▸ **WHAT THE TASK ASKS**
Every entry must be transcribed exactly. Pictures are not part of the copy.

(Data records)

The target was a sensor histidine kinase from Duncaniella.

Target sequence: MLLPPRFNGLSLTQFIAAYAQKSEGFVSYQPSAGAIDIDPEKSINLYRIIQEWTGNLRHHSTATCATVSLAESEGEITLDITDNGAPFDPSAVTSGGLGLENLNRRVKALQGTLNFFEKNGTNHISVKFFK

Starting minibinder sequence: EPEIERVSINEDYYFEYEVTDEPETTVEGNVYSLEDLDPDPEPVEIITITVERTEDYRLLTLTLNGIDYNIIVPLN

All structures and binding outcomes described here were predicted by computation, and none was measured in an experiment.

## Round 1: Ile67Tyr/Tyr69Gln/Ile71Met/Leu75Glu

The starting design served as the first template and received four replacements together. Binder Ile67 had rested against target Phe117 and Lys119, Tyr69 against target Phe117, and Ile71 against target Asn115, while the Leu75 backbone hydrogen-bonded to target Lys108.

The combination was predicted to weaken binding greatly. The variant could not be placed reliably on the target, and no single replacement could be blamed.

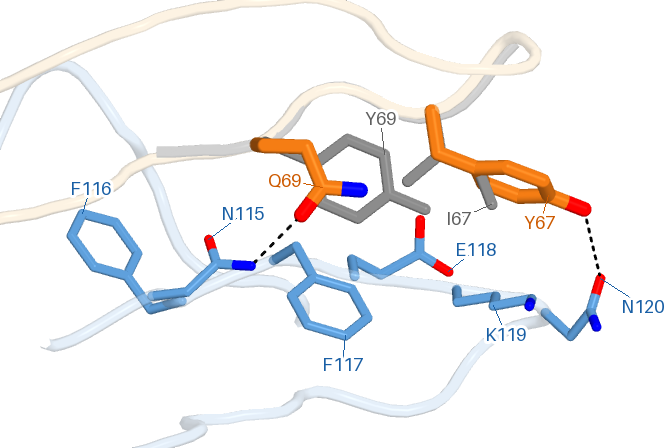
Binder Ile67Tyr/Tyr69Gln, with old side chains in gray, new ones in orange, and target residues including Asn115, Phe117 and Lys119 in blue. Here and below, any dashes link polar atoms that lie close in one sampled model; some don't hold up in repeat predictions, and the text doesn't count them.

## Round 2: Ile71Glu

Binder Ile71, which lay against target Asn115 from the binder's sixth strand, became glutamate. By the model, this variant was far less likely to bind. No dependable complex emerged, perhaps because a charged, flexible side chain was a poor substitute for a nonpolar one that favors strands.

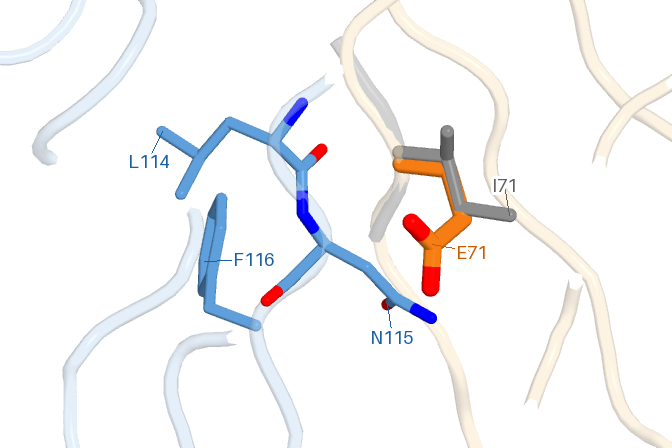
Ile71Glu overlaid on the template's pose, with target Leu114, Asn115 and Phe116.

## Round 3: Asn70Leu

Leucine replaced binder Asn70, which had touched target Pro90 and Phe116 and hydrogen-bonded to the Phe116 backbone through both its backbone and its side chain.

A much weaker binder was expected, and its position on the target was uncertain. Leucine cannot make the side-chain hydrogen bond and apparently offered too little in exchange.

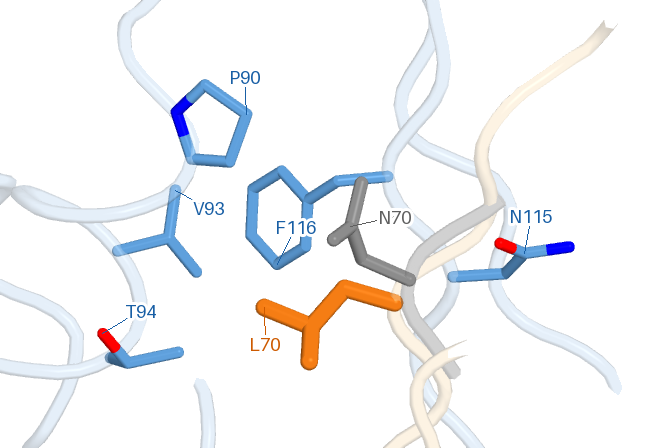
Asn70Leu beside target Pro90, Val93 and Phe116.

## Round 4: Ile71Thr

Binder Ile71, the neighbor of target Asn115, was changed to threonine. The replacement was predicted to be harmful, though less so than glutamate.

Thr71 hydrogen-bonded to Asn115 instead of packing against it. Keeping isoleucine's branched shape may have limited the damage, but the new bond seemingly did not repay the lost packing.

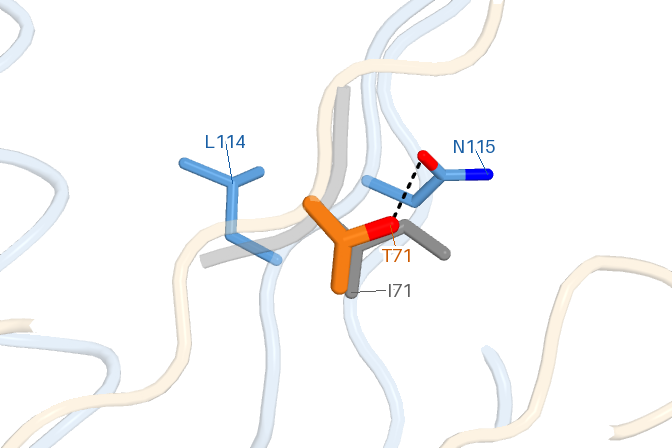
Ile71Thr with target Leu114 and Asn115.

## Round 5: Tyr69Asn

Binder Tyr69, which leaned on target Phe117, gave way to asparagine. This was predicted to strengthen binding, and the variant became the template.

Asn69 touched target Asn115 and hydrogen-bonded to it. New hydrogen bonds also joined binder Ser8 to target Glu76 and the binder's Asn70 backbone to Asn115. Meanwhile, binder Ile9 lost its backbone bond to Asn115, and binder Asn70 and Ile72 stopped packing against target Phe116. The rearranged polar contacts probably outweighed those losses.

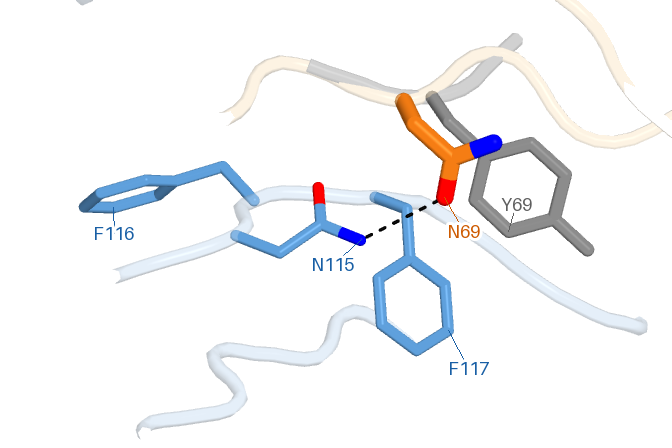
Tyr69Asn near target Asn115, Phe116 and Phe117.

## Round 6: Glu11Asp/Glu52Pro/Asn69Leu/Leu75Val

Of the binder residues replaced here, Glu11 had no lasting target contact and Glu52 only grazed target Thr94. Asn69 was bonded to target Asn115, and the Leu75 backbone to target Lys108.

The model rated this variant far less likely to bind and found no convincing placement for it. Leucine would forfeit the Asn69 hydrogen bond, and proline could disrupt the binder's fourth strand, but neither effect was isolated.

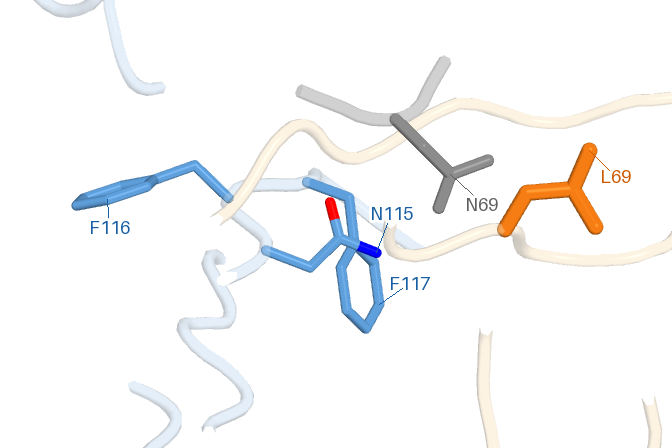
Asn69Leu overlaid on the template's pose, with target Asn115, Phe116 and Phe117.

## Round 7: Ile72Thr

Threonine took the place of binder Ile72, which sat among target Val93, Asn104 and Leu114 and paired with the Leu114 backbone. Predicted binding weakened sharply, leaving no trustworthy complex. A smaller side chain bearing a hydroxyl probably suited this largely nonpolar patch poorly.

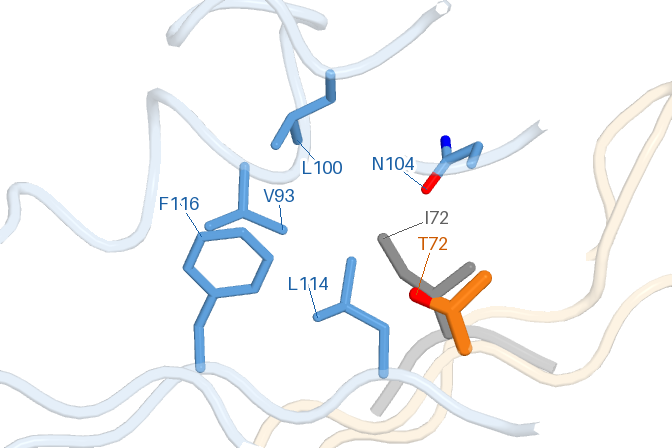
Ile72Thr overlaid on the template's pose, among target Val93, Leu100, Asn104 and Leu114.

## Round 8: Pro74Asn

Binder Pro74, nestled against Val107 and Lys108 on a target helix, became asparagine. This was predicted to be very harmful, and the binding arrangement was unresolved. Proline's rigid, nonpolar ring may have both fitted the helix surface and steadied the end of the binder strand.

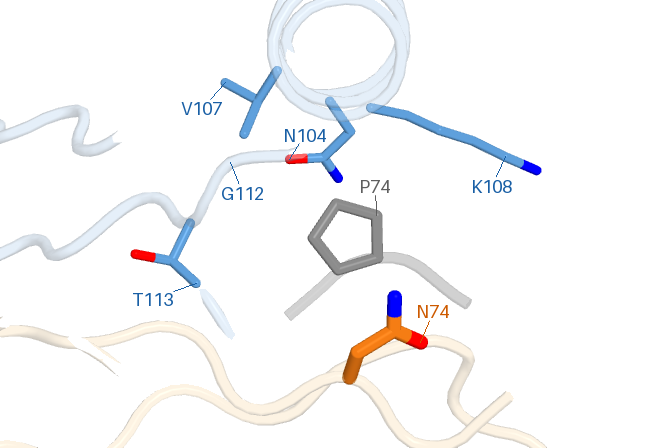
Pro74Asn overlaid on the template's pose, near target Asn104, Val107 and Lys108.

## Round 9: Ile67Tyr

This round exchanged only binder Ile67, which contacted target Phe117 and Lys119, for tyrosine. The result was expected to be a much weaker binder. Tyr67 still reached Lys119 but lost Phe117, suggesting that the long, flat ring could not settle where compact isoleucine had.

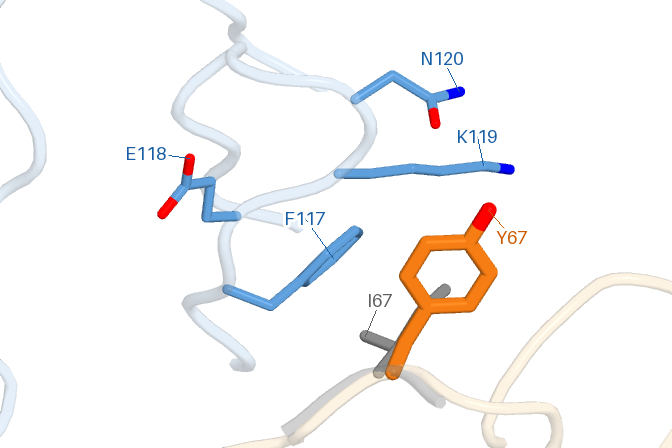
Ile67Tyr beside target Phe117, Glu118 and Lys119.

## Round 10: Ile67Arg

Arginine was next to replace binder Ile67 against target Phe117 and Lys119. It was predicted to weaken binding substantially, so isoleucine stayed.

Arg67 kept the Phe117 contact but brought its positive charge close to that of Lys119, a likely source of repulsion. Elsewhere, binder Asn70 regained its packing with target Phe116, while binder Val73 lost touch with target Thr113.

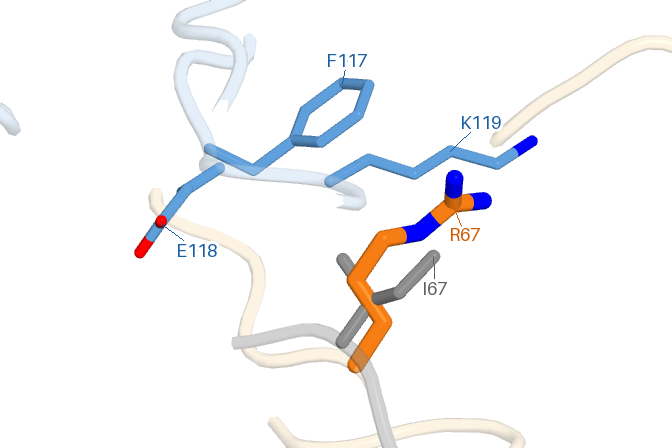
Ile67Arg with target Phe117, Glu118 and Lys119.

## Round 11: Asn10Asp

▸ **OUTPUT**
The target was a sensor histidine kinase from Duncaniella.

Target sequence: MLLPPRFNGLSLTQFIAAYAQKSEGFVSYQPSAGAIDIDPEKSINLYRIIQEWTGNLRHHSTATCATVSLAESEGEITLDITDNGAPFDPSAVTSGGLGLENLNRRVKALQGTLNFFEKNGTNHISVKFFK

Starting minibinder sequence: EPEIERVSINEDYYFEYEVTDEPETTVEGNVYSLEDLDPDPEPVEIITITVERTEDYRLLTLTLNGIDYNIIVPLN

All structures and binding outcomes described here were predicted by computation, and none was measured in an experiment.

## Round 1: Ile67Tyr/Tyr69Gln/Ile71Met/Leu75Glu

The starting design served as the first template and received four replacements together. Binder Ile67 had rested against target Phe117 and Lys119, Tyr69 against target Phe117, and Ile71 against target Asn115, while the Leu75 backbone hydrogen-bonded to target Lys108.

The combination was predicted to weaken binding greatly. The variant could not be placed reliably on the target, and no single replacement could be blamed.

Binder Ile67Tyr/Tyr69Gln, with old side chains in gray, new ones in orange, and target residues including Asn115, Phe117 and Lys119 in blue. Here and below, any dashes link polar atoms that lie close in one sampled model; some don't hold up in repeat predictions, and the text doesn't count them.

## Round 2: Ile71Glu

Binder Ile71, which lay against target Asn115 from the binder's sixth strand, became glutamate. By the model, this variant was far less likely to bind. No dependable complex emerged, perhaps because a charged, flexible side chain was a poor substitute for a nonpolar one that favors strands.

Ile71Glu overlaid on the template's pose, with target Leu114, Asn115 and Phe116.

## Round 3: Asn70Leu

Leucine replaced binder Asn70, which had touched target Pro90 and Phe116 and hydrogen-bonded to the Phe116 backbone through both its backbone and its side chain.

A much weaker binder was expected, and its position on the target was uncertain. Leucine cannot make the side-chain hydrogen bond and apparently offered too little in exchange.

Asn70Leu beside target Pro90, Val93 and Phe116.

## Round 4: Ile71Thr

Binder Ile71, the neighbor of target Asn115, was changed to threonine. The replacement was predicted to be harmful, though less so than glutamate.

Thr71 hydrogen-bonded to Asn115 instead of packing against it. Keeping isoleucine's branched shape may have limited the damage, but the new bond seemingly did not repay the lost packing.

Ile71Thr with target Leu114 and Asn115.

## Round 5: Tyr69Asn

Binder Tyr69, which leaned on target Phe117, gave way to asparagine. This was predicted to strengthen binding, and the variant became the template.

Asn69 touched target Asn115 and hydrogen-bonded to it. New hydrogen bonds also joined binder Ser8 to target Glu76 and the binder's Asn70 backbone to Asn115. Meanwhile, binder Ile9 lost its backbone bond to Asn115, and binder Asn70 and Ile72 stopped packing against target Phe116. The rearranged polar contacts probably outweighed those losses.

Tyr69Asn near target Asn115, Phe116 and Phe117.

## Round 6: Glu11Asp/Glu52Pro/Asn69Leu/Leu75Val

Of the binder residues replaced here, Glu11 had no lasting target contact and Glu52 only grazed target Thr94. Asn69 was bonded to target Asn115, and the Leu75 backbone to target Lys108.

The model rated this variant far less likely to bind and found no convincing placement for it. Leucine would forfeit the Asn69 hydrogen bond, and proline could disrupt the binder's fourth strand, but neither effect was isolated.

Asn69Leu overlaid on the template's pose, with target Asn115, Phe116 and Phe117.

## Round 7: Ile72Thr

Threonine took the place of binder Ile72, which sat among target Val93, Asn104 and Leu114 and paired with the Leu114 backbone. Predicted binding weakened sharply, leaving no trustworthy complex. A smaller side chain bearing a hydroxyl probably suited this largely nonpolar patch poorly.

Ile72Thr overlaid on the template's pose, among target Val93, Leu100, Asn104 and Leu114.

## Round 8: Pro74Asn

Binder Pro74, nestled against Val107 and Lys108 on a target helix, became asparagine. This was predicted to be very harmful, and the binding arrangement was unresolved. Proline's rigid, nonpolar ring may have both fitted the helix surface and steadied the end of the binder strand.

Pro74Asn overlaid on the template's pose, near target Asn104, Val107 and Lys108.

## Round 9: Ile67Tyr

This round exchanged only binder Ile67, which contacted target Phe117 and Lys119, for tyrosine. The result was expected to be a much weaker binder. Tyr67 still reached Lys119 but lost Phe117, suggesting that the long, flat ring could not settle where compact isoleucine had.

Ile67Tyr beside target Phe117, Glu118 and Lys119.

## Round 10: Ile67Arg

Arginine was next to replace binder Ile67 against target Phe117 and Lys119. It was predicted to weaken binding substantially, so isoleucine stayed.

Arg67 kept the Phe117 contact but brought its positive charge close to that of Lys119, a likely source of repulsion. Elsewhere, binder Asn70 regained its packing with target Phe116, while binder Val73 lost touch with target Thr113.

Ile67Arg with target Phe117, Glu118 and Lys119.

## Round 11: Asn10Asp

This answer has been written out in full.